Gooseville, WI Hope, AZ Gooseville, WI
In the years of my retirement I've skipped out on Wisconsin snow and cold to bask in the summer weather of Arizona in the winter. This winter our small rural community of active 60, 70 and 80 year-old snowbirds was asked by Audubon-Southwest and Wild at Heart, Inc. to take on a Burrowing Owl relocation Downtown Owls project.
Our Hope volunteers helped build 20 safe underground burrows with tents for 40 burrowing owls that had been displaced by Phoenix neighborhood and commercial developments. The rescued wild birds were placed in their new tented burrow homes in pairs, 140 miles from Phoenix in our valley between the mountains with access to water and farm fields.
For 5 weeks our volunteers brought 3 white mice once a day with water for each burrow from the freezer provided.
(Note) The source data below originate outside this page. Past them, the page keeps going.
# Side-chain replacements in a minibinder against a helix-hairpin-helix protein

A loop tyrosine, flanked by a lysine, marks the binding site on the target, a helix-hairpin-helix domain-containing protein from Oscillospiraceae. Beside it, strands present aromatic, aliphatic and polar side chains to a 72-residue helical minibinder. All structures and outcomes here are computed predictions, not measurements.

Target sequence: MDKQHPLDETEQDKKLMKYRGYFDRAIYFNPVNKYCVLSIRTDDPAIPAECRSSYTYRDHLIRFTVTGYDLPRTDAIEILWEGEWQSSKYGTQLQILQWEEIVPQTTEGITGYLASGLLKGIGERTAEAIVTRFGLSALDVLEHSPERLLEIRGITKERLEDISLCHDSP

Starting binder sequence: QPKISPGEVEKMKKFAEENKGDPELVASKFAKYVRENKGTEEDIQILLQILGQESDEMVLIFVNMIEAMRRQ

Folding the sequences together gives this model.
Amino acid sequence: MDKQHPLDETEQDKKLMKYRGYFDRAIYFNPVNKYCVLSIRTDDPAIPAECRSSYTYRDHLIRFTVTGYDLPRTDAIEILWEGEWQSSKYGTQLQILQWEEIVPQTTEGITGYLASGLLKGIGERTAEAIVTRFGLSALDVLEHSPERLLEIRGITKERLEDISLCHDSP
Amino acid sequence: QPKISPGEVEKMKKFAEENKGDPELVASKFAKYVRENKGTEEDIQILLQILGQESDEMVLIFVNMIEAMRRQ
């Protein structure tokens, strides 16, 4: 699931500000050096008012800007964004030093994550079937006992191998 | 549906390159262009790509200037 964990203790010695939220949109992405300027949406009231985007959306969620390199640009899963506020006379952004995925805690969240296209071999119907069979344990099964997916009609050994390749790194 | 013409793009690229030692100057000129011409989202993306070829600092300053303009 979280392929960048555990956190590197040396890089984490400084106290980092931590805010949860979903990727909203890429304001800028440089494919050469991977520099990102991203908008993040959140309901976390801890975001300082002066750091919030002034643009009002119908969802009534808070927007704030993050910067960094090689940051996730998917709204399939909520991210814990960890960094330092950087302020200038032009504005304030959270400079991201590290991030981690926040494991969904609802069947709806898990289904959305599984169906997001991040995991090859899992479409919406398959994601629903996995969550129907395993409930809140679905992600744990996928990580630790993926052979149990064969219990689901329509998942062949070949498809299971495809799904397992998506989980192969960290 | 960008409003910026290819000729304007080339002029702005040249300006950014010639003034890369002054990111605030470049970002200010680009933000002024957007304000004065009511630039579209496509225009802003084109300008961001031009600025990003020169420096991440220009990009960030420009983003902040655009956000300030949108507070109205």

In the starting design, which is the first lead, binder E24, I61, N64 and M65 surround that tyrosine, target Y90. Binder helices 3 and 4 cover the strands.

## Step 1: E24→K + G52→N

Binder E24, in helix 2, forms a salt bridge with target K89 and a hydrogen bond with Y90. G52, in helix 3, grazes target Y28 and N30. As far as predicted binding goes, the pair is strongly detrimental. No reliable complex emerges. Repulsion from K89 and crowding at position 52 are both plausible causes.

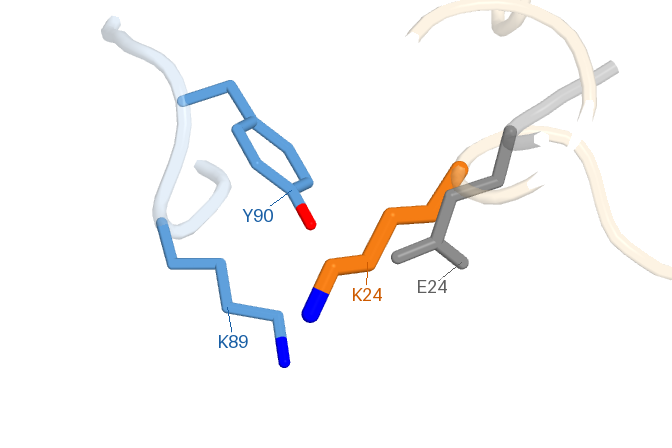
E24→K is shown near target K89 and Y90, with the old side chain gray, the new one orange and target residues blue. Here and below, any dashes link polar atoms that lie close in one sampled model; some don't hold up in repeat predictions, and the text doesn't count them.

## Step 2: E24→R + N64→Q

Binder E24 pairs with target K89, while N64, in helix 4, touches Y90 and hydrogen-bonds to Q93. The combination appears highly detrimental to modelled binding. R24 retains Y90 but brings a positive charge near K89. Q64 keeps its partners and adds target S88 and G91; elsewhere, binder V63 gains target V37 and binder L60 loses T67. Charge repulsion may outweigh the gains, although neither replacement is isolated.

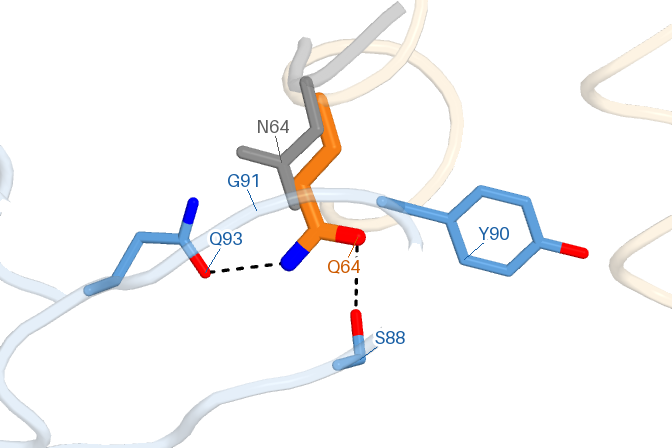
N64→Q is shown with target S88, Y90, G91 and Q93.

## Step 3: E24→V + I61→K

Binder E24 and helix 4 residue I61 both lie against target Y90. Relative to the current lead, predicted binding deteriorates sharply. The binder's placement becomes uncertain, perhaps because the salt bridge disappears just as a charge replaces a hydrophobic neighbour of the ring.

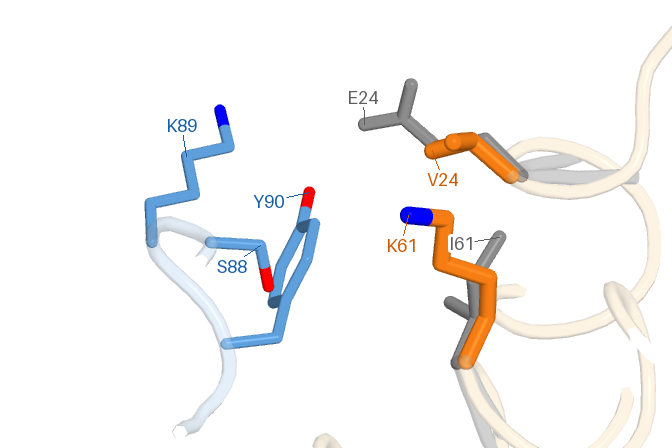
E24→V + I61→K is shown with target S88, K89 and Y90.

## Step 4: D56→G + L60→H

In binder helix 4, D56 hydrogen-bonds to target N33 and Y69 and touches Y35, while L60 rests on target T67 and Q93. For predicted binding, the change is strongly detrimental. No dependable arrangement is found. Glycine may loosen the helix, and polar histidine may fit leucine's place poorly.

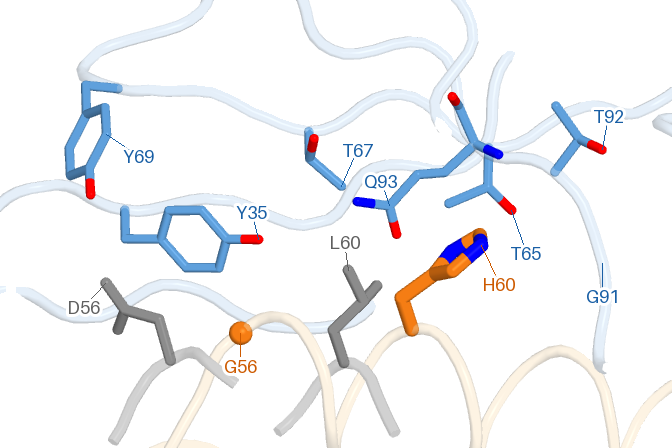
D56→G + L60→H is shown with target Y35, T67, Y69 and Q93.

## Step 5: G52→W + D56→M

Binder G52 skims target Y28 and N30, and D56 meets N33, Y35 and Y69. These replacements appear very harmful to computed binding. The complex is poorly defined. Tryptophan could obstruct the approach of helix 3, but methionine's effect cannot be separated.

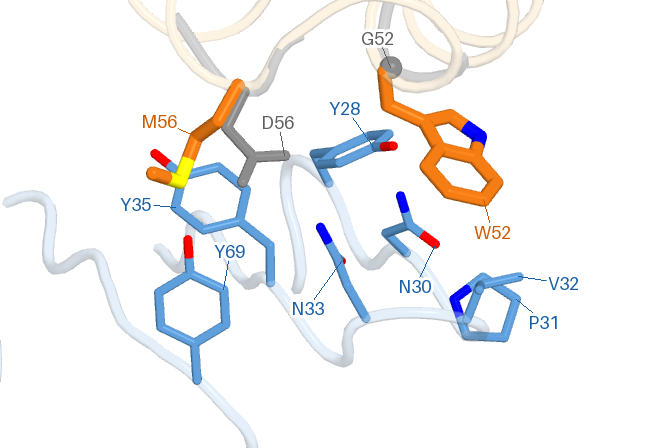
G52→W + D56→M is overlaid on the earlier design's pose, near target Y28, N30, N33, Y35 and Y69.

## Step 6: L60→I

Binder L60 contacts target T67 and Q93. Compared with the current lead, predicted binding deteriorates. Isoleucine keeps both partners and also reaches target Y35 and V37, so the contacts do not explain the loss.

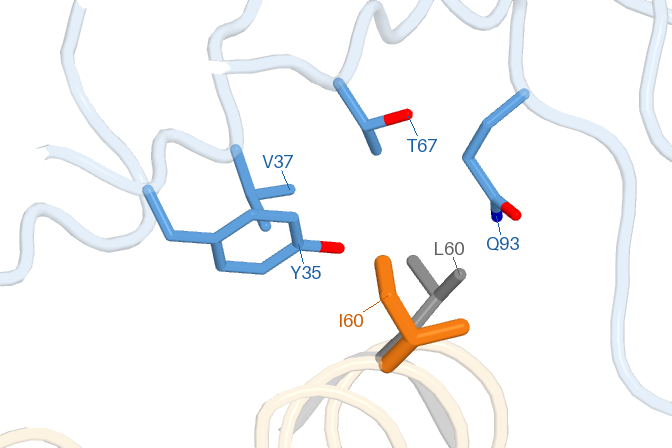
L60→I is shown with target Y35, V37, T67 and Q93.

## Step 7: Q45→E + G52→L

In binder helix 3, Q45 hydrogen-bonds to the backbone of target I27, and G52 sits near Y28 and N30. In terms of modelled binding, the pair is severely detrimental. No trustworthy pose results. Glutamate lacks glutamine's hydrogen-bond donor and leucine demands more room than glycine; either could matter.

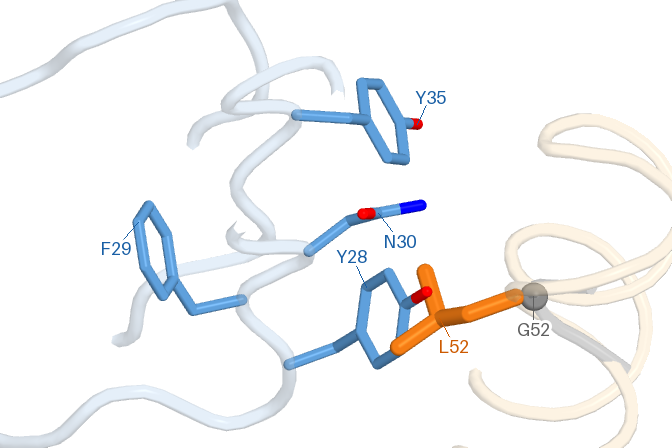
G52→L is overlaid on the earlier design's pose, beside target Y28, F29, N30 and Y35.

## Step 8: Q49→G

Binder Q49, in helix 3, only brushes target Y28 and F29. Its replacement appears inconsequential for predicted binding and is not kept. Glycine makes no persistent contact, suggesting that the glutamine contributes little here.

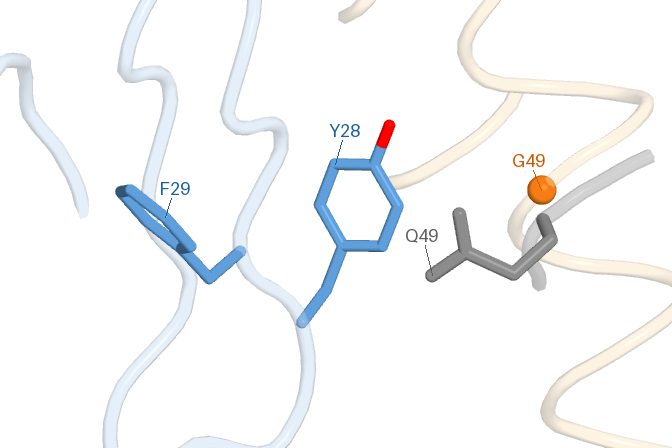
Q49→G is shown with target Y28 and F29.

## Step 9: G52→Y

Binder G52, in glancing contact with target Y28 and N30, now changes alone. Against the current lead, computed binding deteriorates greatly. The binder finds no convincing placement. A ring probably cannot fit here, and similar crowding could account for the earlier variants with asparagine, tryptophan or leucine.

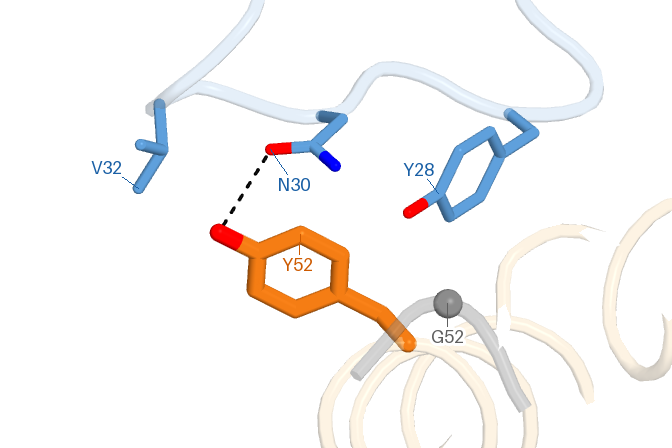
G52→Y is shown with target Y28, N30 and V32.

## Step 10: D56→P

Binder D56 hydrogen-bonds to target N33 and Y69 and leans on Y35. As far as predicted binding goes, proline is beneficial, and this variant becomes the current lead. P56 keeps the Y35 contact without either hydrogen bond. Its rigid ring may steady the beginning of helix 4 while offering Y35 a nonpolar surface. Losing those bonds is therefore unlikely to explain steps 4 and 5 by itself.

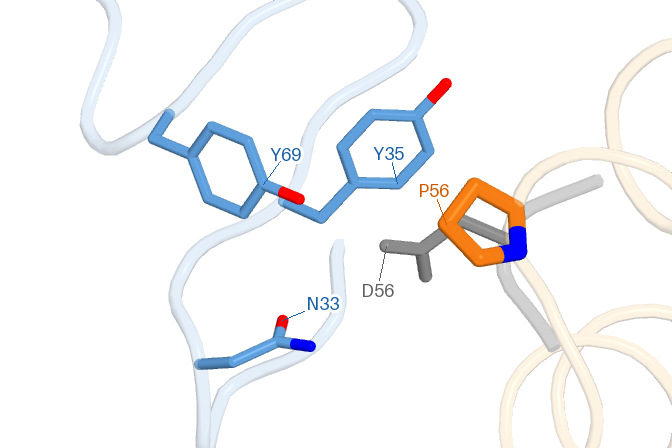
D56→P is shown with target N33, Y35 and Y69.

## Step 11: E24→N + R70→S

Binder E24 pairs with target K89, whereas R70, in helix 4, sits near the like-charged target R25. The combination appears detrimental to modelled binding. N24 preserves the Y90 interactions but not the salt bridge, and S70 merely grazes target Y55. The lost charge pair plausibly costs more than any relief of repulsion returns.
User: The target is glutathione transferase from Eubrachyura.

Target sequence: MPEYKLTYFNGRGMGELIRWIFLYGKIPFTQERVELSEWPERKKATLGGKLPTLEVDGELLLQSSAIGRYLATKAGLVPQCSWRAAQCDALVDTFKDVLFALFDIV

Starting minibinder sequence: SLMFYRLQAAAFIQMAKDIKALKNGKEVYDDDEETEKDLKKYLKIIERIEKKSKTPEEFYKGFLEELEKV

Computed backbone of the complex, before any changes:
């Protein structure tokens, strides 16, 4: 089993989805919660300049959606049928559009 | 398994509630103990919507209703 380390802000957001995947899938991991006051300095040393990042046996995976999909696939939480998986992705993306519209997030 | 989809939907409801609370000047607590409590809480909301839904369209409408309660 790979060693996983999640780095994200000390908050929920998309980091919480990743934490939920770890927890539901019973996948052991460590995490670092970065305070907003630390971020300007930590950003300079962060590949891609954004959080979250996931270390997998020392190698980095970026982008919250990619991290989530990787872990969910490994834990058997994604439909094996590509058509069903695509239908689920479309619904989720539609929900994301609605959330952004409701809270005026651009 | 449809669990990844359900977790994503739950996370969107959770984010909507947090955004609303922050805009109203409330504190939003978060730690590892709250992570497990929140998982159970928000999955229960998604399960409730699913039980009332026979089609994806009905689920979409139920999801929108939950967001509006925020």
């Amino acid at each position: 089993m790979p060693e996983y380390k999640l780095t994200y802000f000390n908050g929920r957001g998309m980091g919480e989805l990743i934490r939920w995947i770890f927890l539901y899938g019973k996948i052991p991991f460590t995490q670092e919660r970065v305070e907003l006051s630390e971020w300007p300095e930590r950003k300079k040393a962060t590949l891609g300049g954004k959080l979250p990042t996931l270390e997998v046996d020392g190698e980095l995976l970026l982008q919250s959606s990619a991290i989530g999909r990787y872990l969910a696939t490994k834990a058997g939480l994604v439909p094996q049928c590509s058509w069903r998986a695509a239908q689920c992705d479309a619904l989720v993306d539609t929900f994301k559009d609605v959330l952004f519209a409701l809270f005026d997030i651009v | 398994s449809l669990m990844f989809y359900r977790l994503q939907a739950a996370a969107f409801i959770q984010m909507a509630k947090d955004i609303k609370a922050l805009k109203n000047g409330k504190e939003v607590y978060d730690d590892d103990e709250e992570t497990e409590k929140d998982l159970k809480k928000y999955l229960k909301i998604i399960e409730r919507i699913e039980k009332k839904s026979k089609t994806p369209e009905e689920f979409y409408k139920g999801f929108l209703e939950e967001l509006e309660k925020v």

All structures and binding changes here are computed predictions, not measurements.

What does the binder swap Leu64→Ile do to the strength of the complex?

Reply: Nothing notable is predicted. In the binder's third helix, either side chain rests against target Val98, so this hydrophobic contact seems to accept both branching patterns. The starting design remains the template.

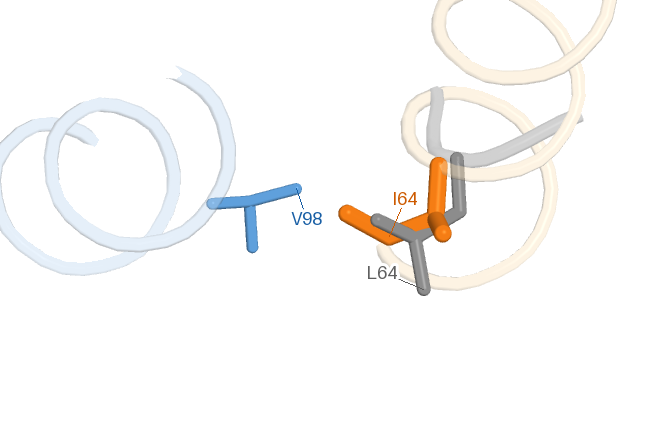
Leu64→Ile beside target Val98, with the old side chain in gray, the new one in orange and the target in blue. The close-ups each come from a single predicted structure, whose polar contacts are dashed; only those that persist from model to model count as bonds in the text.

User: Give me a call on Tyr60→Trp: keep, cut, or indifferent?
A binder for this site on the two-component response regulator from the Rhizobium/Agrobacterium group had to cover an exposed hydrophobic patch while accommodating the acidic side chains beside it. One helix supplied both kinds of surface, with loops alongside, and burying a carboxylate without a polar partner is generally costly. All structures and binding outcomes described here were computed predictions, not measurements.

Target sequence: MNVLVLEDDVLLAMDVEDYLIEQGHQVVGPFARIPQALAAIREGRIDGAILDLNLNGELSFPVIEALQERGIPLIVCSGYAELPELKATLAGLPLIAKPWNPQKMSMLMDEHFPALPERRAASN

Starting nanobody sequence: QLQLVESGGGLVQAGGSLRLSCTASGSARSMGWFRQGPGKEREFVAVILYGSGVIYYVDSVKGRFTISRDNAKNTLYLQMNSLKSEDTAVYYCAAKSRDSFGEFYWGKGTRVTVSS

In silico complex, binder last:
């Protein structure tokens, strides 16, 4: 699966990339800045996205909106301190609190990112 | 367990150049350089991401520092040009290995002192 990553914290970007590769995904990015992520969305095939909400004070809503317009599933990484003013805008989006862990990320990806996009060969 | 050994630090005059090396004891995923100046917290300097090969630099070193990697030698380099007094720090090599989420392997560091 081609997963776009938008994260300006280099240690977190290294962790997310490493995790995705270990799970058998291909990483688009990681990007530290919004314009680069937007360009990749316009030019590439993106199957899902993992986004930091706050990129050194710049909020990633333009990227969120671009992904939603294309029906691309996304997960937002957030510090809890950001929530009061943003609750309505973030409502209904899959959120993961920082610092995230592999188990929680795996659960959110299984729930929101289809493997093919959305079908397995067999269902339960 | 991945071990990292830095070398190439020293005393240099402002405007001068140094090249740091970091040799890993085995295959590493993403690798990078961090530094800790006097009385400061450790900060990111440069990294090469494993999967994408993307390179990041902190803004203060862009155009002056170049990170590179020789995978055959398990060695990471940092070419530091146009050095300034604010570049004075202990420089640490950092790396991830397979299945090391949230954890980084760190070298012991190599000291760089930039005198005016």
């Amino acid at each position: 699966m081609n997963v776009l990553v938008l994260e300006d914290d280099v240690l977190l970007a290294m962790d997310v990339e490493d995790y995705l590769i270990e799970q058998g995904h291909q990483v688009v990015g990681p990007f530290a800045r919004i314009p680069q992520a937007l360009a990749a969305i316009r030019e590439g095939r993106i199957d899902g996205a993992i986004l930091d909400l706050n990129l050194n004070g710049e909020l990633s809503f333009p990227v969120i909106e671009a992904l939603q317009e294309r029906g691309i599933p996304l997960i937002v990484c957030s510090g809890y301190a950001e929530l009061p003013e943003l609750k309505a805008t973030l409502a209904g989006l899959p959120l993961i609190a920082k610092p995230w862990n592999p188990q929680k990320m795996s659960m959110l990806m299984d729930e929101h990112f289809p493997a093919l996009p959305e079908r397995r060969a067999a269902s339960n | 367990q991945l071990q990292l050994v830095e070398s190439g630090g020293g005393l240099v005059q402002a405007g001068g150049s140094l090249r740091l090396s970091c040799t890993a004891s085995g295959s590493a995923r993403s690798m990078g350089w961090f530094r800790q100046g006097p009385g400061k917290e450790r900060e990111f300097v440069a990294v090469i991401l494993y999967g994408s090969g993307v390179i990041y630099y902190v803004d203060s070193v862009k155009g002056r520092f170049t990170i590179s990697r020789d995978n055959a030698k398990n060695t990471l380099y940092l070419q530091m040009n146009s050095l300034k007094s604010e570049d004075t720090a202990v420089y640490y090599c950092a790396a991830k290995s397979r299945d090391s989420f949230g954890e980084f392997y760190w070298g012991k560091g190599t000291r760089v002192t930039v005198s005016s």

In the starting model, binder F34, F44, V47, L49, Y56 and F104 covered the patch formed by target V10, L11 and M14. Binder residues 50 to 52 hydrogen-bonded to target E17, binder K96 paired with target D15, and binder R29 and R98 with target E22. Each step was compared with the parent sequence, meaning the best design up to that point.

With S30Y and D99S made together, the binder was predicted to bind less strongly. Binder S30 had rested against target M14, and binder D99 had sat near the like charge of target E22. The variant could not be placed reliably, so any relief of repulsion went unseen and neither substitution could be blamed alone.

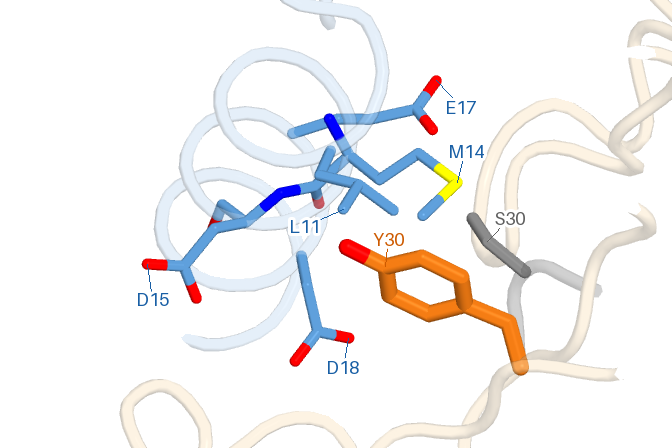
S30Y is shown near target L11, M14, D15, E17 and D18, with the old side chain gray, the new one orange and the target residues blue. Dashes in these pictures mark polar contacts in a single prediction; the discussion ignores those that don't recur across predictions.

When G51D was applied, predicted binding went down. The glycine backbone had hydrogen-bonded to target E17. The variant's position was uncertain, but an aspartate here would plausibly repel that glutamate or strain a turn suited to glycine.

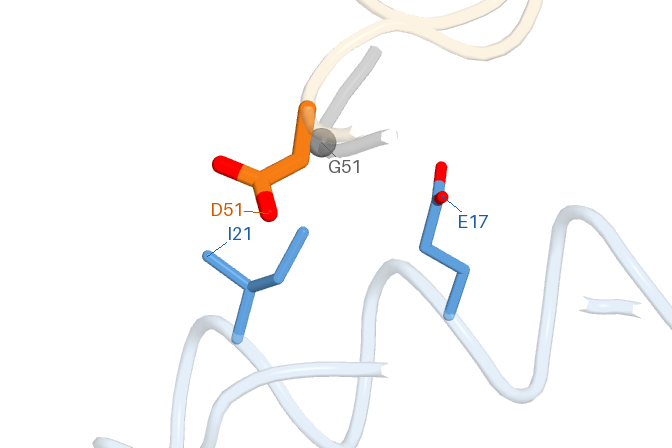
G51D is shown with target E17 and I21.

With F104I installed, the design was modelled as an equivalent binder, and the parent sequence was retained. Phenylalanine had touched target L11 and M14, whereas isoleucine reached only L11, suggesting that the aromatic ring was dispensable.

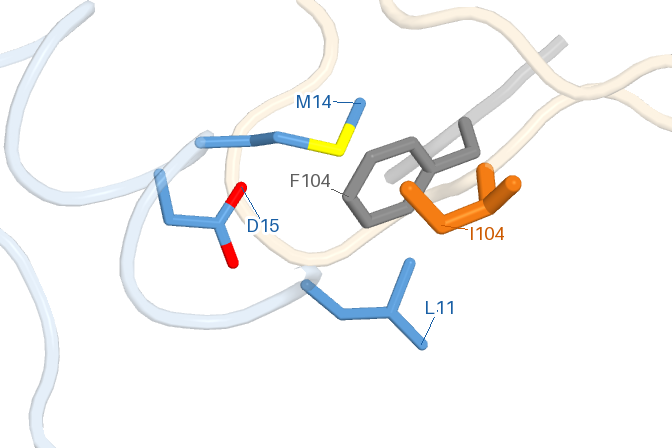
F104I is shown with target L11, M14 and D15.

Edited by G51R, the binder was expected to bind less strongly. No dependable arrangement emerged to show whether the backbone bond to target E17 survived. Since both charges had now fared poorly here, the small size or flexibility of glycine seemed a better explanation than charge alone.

Once a week I had to postpone my shower until the bucket of mice defrosted. That was alright because the ATV trip was a dusty 20 mile roundtrip for the volunteers.
In January the tents were removed and the burrows set free. We brought their 3 mice a day diet for another 9 days or so until the freezer was empty. We were saddened to discover one plucked pile of owl feathers by a Cooper’s hawk at the entrance of one burrow. We’d worked hard to save all 40 Burrowing Owls.
We were all vaxxed up and boosted. We were a group of close knit volunteers...and then the sniffles and scratchy throats hit us all. Within days, the few at-home covid tests that could be found or bought showed positive. Our 2 local hospitals, each an hour away closed their doors as full and overflowing with Omicron infection. Our local clinic closed as the virus swept through the community like a tsunami.
We all retreated into our shelters and isolated for 10 days. We were grumpy sick, foggy, fatigued, a little feverish, and coughing from the snot and phlegm. No one got sick enough to feel the need for a hospital. Some only had sniffles and a sore throat. We closed all indoor activities and get-togethers for a month and it passed by. Happy hours resumed.
I finally got my sense of smell and taste back last month and am still suffering long-haul fatigue and permanent foot neuropathy from my breakthrough infection, but I have opposable thumbs and long legs to hit the trails that Cody loved. Thank science for our life saving vaccines.
I can’t wait to get back this fall to see how our Burrowing Owls are thriving in their new habitat.
What’s new in your neighborhood today? I’ll bet you’ve never seen a burrowing owl eat a defrosted white mouse! They are so cute!